## WORK TASK
Keep to one stretch of the data below, the lines from the one with "L8I and D9N" up to and including the one with "Student: What about", and return that stretch exactly.

==== EXERCISE DATA

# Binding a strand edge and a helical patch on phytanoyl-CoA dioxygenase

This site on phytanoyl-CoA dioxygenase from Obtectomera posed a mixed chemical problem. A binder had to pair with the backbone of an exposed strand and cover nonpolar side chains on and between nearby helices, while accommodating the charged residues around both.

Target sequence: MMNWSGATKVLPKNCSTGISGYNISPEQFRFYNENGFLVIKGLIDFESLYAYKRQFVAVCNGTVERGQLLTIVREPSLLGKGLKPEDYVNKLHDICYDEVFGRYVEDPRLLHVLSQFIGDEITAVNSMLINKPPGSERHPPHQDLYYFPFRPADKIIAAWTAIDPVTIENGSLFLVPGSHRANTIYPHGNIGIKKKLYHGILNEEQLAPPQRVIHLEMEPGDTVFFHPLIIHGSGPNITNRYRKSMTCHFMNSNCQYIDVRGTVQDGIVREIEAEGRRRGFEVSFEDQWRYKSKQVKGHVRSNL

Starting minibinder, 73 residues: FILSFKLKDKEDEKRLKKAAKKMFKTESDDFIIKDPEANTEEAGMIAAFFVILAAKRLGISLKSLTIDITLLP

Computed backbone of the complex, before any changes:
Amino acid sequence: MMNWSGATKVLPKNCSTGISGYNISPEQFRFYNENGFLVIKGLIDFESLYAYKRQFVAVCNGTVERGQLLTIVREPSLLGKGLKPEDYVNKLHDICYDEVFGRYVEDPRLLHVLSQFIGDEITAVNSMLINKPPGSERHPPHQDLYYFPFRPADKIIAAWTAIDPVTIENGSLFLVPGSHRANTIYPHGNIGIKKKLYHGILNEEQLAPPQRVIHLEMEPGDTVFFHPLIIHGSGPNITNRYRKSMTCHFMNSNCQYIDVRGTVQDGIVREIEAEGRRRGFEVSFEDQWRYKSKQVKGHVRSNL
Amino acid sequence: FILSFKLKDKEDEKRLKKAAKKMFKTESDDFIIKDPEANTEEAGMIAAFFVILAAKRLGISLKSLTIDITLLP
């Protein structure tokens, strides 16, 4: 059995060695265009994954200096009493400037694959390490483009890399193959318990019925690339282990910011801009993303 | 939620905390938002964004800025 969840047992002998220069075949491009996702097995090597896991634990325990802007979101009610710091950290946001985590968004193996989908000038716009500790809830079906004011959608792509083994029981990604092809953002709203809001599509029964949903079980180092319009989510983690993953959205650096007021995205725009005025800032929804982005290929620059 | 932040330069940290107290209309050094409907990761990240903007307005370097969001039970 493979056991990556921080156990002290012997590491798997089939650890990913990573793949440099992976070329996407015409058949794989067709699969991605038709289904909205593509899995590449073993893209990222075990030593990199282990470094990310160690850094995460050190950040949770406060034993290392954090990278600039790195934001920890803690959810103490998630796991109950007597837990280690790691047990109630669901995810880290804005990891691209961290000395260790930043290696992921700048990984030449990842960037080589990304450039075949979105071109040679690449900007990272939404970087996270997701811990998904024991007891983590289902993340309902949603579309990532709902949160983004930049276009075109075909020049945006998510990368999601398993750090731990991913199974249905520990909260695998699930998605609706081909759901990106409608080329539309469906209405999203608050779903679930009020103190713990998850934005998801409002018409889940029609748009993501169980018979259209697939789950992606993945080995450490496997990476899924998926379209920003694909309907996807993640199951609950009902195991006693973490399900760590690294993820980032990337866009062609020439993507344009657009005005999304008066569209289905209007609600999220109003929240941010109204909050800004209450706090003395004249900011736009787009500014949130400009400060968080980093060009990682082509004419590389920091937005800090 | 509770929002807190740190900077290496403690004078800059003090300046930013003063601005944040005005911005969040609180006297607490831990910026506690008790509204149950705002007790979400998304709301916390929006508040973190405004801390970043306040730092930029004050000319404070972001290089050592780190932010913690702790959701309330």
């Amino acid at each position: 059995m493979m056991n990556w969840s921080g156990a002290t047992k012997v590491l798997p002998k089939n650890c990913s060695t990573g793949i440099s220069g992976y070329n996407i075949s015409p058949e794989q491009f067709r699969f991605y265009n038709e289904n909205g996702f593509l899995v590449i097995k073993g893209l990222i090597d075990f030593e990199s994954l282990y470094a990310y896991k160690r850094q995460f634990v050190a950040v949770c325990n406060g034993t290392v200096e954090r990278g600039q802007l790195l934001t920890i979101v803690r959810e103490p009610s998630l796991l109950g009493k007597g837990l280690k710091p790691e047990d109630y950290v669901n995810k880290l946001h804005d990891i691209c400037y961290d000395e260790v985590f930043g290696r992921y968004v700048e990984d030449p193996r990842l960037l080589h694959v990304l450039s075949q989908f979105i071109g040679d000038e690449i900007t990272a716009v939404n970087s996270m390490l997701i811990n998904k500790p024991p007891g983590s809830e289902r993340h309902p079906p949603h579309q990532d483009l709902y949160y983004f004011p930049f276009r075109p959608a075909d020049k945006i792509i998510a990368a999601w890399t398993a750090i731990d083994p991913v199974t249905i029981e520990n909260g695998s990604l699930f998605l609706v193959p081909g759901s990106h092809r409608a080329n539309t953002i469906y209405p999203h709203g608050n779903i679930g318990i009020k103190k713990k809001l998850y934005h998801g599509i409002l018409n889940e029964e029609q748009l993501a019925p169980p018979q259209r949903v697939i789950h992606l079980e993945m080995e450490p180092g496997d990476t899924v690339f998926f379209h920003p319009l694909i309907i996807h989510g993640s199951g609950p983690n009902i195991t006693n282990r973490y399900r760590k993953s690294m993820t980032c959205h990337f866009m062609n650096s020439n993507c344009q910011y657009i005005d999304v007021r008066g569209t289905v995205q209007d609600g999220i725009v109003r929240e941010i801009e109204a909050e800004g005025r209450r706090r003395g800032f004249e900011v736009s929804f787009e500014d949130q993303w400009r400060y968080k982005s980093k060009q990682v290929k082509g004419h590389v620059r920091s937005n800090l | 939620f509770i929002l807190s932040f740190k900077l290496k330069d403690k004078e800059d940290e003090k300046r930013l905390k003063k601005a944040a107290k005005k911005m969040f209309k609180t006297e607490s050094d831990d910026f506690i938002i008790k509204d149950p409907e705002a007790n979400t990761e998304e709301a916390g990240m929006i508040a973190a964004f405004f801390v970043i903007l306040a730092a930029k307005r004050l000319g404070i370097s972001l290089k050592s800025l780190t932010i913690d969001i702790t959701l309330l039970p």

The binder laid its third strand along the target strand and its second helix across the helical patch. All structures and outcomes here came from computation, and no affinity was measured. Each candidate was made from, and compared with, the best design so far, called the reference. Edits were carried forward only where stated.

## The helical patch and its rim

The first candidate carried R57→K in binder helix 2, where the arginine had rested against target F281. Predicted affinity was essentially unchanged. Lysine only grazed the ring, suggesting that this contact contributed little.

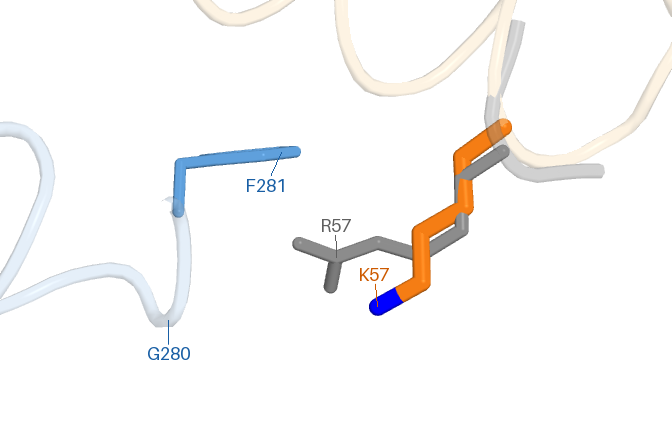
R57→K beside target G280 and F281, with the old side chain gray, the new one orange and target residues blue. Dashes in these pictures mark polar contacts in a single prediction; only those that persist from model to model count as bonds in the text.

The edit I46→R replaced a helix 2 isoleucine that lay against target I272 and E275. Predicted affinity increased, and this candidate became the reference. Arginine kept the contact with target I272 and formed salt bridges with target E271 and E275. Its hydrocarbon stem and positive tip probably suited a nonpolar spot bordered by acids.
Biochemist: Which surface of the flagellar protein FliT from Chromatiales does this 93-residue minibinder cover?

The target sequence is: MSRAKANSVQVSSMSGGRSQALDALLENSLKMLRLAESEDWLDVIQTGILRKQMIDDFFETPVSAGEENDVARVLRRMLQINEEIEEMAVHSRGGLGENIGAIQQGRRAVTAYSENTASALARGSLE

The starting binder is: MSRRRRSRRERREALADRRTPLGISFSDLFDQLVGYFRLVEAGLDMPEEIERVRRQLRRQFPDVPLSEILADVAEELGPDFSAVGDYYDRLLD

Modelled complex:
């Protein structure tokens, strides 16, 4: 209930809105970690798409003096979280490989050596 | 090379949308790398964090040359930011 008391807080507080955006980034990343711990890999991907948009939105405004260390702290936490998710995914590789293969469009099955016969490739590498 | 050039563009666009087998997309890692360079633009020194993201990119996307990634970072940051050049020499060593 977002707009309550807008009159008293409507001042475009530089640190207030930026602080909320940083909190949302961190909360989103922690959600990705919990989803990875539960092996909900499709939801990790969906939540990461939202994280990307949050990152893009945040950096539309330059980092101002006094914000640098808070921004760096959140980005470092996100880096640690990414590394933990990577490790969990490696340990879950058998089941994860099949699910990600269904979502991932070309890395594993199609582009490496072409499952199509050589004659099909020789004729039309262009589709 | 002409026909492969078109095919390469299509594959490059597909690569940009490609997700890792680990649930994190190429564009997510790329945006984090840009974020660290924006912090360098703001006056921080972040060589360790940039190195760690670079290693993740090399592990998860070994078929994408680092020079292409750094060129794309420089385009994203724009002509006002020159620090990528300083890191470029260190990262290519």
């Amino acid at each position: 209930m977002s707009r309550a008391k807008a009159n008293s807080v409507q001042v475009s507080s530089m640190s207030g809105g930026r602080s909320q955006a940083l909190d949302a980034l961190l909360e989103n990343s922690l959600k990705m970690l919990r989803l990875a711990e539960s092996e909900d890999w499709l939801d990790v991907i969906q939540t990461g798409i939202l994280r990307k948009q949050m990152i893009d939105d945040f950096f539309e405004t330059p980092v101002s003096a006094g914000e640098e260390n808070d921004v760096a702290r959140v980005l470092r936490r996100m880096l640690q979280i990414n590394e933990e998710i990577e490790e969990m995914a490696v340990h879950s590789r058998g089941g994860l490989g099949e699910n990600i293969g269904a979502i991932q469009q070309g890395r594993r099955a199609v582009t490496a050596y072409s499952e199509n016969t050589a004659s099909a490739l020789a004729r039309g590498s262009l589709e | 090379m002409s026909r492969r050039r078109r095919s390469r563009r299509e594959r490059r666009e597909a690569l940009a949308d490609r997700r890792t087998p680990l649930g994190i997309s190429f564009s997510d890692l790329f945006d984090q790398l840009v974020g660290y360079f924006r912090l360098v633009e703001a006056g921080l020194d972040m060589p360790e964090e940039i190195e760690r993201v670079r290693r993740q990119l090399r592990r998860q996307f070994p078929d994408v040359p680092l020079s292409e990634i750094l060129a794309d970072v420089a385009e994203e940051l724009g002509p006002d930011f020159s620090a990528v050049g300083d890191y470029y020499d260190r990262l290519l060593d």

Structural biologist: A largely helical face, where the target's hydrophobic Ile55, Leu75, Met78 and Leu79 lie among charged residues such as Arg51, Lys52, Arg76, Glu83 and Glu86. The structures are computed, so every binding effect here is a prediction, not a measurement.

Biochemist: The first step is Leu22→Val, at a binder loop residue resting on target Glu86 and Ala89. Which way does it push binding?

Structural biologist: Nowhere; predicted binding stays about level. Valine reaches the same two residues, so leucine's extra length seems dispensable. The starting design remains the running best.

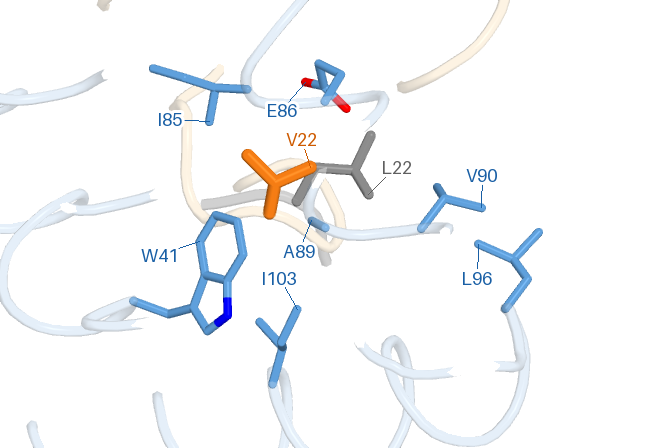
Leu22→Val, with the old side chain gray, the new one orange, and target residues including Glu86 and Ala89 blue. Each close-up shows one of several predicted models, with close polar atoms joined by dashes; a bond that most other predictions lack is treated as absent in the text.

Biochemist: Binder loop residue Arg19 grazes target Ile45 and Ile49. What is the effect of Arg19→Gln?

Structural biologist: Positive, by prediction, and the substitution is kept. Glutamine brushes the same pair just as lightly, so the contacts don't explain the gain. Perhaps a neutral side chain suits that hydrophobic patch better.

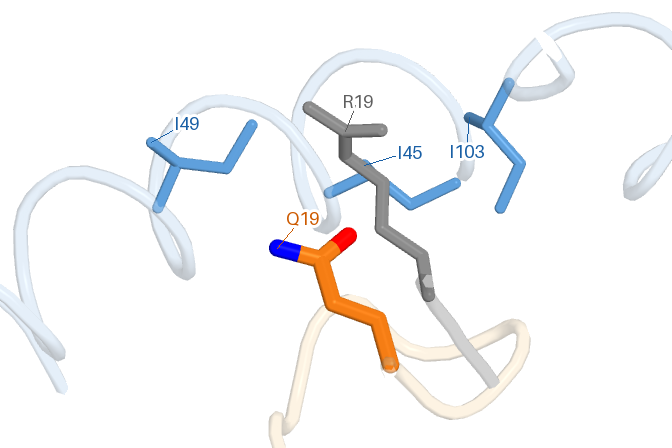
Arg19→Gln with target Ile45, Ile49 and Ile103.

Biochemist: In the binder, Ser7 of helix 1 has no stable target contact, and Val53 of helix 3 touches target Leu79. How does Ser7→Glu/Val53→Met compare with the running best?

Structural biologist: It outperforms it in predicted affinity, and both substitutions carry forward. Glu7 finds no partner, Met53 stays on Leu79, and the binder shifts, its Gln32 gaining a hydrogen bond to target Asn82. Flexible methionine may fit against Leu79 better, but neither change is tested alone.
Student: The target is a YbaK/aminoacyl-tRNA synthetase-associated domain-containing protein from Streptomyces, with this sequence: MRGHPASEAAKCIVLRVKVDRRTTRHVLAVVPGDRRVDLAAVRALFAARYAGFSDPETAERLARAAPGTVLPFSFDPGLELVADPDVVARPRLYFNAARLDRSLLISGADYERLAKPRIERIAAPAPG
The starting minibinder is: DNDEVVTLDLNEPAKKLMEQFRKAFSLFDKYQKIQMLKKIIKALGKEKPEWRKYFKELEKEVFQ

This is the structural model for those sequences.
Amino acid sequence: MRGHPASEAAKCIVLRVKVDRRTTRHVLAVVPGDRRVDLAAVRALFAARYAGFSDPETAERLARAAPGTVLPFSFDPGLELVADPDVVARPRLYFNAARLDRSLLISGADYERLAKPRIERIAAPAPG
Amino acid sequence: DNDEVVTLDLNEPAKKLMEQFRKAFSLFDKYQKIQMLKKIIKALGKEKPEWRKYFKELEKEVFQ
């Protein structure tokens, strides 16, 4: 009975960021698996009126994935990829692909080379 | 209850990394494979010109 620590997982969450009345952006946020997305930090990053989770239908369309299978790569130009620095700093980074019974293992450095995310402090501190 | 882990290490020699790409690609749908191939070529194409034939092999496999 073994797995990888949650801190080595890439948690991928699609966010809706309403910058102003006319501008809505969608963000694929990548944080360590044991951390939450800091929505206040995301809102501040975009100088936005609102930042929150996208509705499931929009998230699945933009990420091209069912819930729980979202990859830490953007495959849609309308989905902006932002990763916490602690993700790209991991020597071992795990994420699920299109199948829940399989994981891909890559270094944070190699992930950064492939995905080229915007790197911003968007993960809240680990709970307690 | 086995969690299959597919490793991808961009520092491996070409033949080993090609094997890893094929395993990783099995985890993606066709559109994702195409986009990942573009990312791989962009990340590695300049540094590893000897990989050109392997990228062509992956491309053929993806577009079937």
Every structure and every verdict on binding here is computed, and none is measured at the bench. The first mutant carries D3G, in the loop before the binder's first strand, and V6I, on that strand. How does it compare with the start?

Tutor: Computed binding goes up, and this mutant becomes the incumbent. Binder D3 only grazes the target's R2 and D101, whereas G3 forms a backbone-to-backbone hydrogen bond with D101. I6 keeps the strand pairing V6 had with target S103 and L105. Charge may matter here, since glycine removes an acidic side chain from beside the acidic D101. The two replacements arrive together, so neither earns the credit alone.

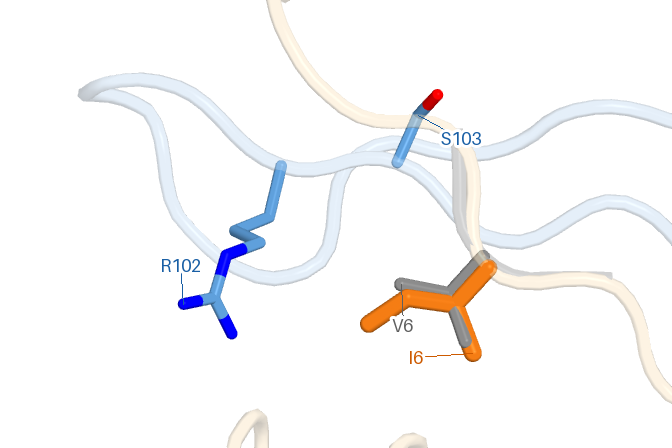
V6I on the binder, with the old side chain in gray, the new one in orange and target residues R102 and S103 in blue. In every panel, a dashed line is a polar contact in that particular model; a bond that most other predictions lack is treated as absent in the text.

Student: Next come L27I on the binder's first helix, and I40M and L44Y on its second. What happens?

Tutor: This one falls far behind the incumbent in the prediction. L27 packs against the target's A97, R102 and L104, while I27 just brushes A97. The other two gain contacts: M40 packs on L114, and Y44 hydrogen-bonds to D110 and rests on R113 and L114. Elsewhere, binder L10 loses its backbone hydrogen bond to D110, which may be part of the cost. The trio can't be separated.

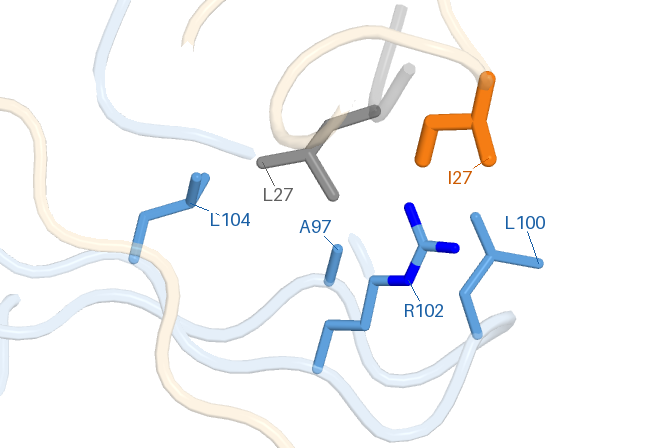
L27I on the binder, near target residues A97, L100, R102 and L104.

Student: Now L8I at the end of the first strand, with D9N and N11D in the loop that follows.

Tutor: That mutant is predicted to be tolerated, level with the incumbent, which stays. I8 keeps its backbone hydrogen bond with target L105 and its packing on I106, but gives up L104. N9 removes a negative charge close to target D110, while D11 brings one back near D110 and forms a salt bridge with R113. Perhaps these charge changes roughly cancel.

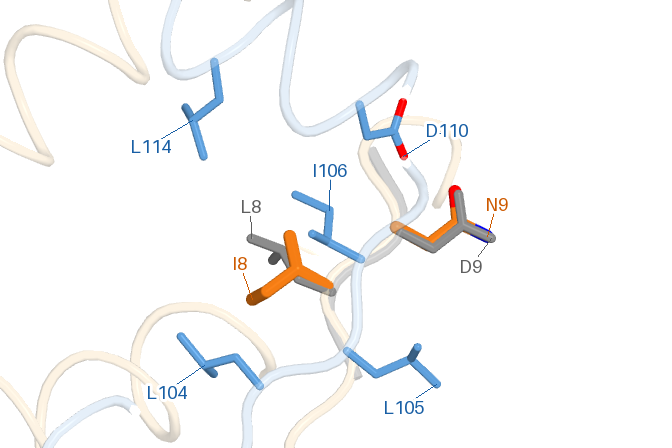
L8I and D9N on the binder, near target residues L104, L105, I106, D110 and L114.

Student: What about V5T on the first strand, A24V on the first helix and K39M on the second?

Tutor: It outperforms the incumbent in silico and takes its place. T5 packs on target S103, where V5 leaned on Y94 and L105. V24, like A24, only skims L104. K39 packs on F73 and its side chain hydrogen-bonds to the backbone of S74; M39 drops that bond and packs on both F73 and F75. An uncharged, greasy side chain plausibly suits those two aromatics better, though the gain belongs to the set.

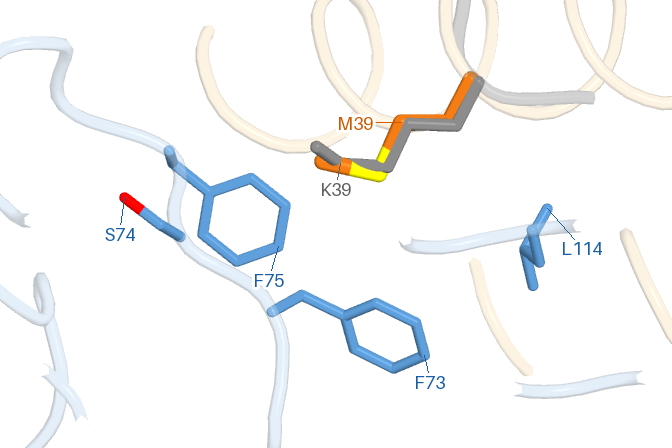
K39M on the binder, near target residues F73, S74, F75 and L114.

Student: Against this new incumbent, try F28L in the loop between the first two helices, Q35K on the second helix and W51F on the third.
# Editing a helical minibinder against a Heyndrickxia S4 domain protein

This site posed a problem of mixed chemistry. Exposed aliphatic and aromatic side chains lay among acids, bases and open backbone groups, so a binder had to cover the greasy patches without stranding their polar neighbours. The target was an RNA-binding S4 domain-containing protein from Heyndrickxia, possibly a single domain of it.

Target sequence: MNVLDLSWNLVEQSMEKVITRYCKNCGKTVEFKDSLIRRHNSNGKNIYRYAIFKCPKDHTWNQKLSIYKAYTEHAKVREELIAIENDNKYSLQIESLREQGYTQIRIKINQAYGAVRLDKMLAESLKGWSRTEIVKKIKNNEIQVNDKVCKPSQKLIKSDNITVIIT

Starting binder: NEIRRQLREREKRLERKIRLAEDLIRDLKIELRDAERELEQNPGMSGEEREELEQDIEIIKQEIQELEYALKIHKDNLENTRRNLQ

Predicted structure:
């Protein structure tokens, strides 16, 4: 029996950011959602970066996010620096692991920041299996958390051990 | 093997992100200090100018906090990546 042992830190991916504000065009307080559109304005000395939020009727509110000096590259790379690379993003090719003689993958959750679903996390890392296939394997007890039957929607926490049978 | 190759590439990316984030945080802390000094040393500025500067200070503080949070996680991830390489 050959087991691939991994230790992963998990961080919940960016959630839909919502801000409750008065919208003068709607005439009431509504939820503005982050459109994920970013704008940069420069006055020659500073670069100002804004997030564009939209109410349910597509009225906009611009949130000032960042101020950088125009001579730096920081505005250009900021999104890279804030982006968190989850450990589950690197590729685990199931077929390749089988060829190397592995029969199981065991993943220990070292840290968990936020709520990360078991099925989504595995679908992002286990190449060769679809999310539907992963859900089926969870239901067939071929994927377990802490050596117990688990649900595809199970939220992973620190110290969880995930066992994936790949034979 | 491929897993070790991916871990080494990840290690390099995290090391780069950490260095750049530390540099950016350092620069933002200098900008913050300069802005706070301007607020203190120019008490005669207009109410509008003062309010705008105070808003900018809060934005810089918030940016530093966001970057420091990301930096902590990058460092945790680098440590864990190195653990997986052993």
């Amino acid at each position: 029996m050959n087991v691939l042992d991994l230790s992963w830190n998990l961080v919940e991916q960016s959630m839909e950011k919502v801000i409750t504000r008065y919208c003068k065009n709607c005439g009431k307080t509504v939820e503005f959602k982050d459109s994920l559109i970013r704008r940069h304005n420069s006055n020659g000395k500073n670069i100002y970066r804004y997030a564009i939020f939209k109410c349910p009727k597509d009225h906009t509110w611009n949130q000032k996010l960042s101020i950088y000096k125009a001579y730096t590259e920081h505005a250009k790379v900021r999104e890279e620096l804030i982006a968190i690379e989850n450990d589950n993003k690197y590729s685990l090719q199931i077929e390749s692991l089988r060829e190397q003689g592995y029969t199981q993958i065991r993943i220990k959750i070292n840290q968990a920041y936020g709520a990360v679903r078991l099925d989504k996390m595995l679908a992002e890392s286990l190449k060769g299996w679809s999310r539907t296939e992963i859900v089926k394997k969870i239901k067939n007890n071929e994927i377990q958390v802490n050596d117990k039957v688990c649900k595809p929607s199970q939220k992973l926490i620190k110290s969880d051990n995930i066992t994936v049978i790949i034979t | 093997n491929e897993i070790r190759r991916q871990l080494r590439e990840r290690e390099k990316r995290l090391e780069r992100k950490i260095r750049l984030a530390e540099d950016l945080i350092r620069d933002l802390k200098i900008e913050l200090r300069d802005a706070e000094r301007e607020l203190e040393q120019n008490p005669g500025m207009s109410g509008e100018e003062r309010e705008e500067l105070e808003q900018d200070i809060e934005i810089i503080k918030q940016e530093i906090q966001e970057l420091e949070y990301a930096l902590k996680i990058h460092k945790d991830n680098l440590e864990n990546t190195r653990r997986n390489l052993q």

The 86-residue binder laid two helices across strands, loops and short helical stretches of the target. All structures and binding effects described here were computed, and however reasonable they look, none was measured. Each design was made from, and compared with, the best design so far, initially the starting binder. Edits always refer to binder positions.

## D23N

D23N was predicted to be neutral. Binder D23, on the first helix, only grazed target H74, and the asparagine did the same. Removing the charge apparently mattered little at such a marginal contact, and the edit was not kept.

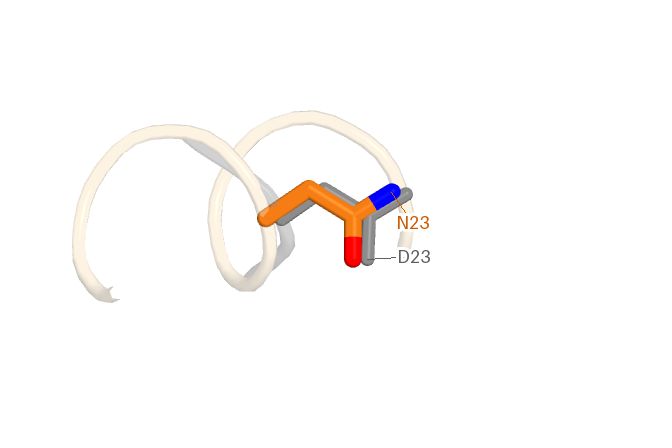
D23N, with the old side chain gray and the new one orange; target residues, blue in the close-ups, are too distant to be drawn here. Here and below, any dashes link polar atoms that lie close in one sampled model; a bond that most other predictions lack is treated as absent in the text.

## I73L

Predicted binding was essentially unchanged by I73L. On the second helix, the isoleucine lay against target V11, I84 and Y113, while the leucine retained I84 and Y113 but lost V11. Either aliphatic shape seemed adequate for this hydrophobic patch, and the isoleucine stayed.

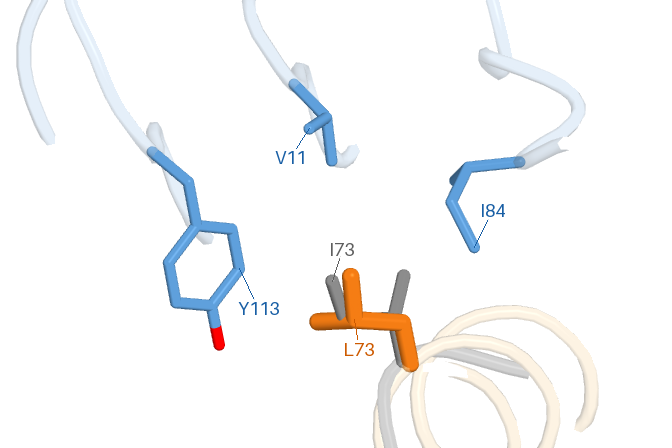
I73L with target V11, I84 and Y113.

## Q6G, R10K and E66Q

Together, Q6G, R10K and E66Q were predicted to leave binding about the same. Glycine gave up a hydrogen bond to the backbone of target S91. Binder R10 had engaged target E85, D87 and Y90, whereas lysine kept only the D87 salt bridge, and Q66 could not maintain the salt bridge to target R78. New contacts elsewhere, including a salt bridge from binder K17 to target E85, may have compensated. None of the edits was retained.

========

## EXERCISE RESULT
L8I and D9N on the binder, near target residues L104, L105, I106, D110 and L114.

Student: What about V5T on the first strand, A24V on the first helix and K39M on the second?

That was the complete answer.